◆ Brief: Searching the material below, find each line that includes the word "ranks", and copy it.

◆ Material supplied:
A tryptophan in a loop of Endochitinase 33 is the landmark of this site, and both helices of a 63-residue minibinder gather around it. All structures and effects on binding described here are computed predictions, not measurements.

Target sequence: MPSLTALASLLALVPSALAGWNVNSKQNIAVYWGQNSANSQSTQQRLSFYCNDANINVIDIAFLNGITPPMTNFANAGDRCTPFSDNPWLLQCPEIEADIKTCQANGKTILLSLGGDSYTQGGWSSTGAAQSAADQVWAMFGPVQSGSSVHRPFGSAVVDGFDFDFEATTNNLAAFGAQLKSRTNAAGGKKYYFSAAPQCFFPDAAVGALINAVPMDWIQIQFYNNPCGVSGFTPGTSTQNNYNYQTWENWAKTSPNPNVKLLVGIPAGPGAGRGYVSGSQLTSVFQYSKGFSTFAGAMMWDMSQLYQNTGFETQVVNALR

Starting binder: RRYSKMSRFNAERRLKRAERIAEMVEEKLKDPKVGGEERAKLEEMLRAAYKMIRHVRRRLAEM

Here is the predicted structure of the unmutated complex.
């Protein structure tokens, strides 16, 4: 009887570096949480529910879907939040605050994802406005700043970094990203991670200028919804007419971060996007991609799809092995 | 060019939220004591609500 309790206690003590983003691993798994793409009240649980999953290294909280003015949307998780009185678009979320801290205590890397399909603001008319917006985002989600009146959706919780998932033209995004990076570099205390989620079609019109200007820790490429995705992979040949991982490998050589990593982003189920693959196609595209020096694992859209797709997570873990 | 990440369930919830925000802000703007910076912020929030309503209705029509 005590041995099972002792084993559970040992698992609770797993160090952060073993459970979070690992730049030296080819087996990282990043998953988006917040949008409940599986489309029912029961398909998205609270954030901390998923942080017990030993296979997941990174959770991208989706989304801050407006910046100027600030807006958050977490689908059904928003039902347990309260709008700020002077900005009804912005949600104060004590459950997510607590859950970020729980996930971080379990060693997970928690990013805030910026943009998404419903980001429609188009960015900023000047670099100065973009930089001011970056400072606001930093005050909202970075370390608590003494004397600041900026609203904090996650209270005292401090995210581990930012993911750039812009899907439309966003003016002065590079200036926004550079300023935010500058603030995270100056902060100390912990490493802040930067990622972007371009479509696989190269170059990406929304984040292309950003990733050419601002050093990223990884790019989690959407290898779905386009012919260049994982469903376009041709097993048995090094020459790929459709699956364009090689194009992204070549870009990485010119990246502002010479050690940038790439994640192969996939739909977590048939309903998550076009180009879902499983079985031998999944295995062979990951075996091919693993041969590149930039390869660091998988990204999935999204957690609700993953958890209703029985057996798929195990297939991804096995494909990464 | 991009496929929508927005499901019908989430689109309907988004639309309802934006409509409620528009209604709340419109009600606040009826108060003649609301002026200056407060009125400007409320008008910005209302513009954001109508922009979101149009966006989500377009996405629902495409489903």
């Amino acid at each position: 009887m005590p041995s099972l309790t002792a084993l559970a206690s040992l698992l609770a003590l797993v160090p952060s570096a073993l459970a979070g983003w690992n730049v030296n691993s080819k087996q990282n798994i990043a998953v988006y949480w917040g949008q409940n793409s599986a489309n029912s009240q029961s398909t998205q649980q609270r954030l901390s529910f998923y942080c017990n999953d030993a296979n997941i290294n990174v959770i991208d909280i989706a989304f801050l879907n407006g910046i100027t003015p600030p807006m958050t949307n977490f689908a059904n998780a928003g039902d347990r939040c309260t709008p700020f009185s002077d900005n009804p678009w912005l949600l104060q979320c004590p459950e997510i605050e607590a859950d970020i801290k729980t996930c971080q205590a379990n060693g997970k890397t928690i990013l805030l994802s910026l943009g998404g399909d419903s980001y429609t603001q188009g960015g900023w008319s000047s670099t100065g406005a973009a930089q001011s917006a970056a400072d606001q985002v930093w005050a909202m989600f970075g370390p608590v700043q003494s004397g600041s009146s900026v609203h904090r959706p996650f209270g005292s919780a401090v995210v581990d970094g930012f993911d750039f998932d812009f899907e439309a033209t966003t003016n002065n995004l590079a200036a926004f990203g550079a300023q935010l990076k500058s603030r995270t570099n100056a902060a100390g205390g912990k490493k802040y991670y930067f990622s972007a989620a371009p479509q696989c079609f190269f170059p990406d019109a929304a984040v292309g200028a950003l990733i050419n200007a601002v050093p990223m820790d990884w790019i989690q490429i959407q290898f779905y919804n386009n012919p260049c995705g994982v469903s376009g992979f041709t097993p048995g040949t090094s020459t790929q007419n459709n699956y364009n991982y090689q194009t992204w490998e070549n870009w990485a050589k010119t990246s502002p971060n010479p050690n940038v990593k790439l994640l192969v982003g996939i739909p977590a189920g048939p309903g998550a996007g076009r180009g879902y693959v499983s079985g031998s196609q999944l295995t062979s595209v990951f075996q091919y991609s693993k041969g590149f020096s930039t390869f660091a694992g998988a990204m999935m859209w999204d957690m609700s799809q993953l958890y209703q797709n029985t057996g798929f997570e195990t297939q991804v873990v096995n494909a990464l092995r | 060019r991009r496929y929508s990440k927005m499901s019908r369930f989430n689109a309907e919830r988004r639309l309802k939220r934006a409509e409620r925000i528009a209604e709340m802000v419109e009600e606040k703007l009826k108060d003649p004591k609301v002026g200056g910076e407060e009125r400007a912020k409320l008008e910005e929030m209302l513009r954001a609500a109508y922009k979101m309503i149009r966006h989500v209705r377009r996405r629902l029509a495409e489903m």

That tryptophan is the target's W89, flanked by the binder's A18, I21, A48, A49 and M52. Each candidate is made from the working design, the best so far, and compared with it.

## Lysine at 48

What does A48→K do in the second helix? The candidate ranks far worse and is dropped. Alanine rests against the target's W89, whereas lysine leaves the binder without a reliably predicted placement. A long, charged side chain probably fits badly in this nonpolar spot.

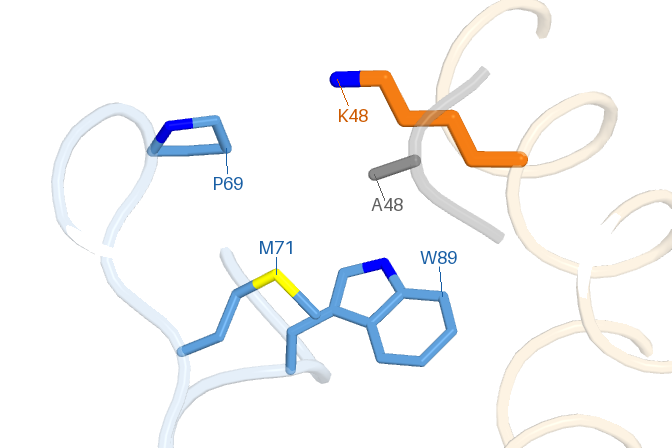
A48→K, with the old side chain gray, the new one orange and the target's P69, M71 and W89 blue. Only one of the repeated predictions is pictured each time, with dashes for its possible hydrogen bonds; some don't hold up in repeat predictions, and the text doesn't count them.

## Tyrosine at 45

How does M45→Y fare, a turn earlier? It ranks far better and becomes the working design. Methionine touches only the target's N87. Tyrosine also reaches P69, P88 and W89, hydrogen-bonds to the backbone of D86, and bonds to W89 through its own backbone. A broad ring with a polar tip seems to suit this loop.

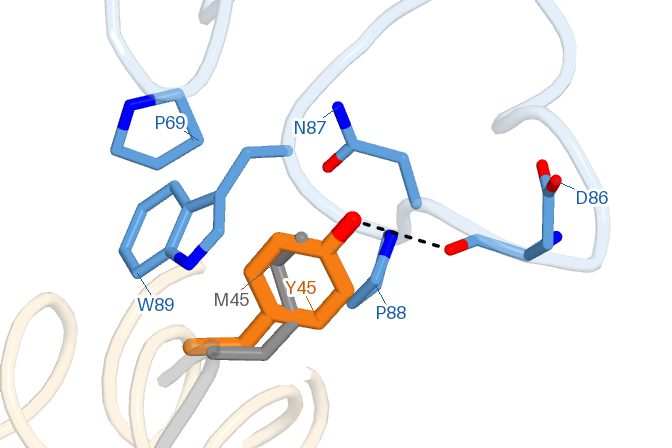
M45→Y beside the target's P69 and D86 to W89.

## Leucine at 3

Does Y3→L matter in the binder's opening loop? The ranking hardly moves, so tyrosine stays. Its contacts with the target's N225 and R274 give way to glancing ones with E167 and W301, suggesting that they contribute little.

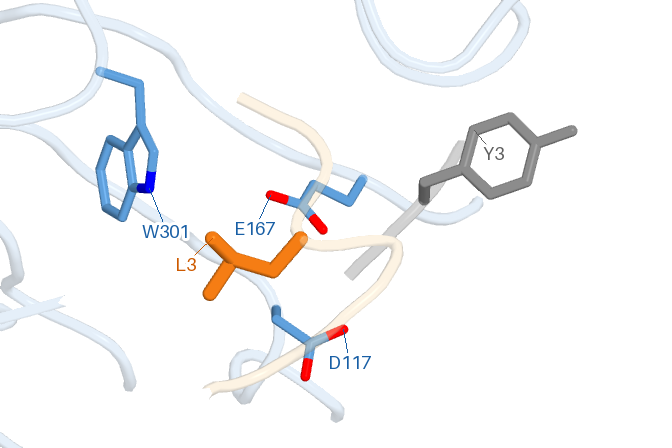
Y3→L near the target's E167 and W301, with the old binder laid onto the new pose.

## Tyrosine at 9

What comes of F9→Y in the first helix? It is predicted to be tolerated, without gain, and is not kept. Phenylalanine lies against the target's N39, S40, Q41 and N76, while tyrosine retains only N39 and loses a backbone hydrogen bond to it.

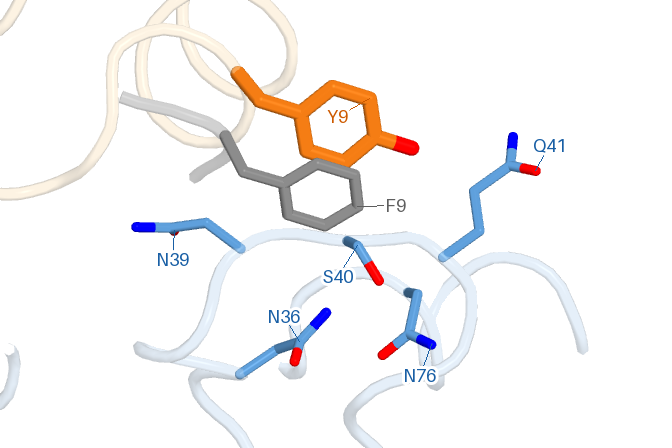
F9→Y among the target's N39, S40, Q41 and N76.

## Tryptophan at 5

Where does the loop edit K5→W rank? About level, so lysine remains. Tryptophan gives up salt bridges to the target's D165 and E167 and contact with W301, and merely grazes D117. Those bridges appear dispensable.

◆ Your solution:
What does A48→K do in the second helix? The candidate ranks far worse and is dropped. Alanine rests against the target's W89, whereas lysine leaves the binder without a reliably predicted placement. A long, charged side chain probably fits badly in this nonpolar spot.
How does M45→Y fare, a turn earlier? It ranks far better and becomes the working design. Methionine touches only the target's N87. Tyrosine also reaches P69, P88 and W89, hydrogen-bonds to the backbone of D86, and bonds to W89 through its own backbone. A broad ring with a polar tip seems to suit this loop.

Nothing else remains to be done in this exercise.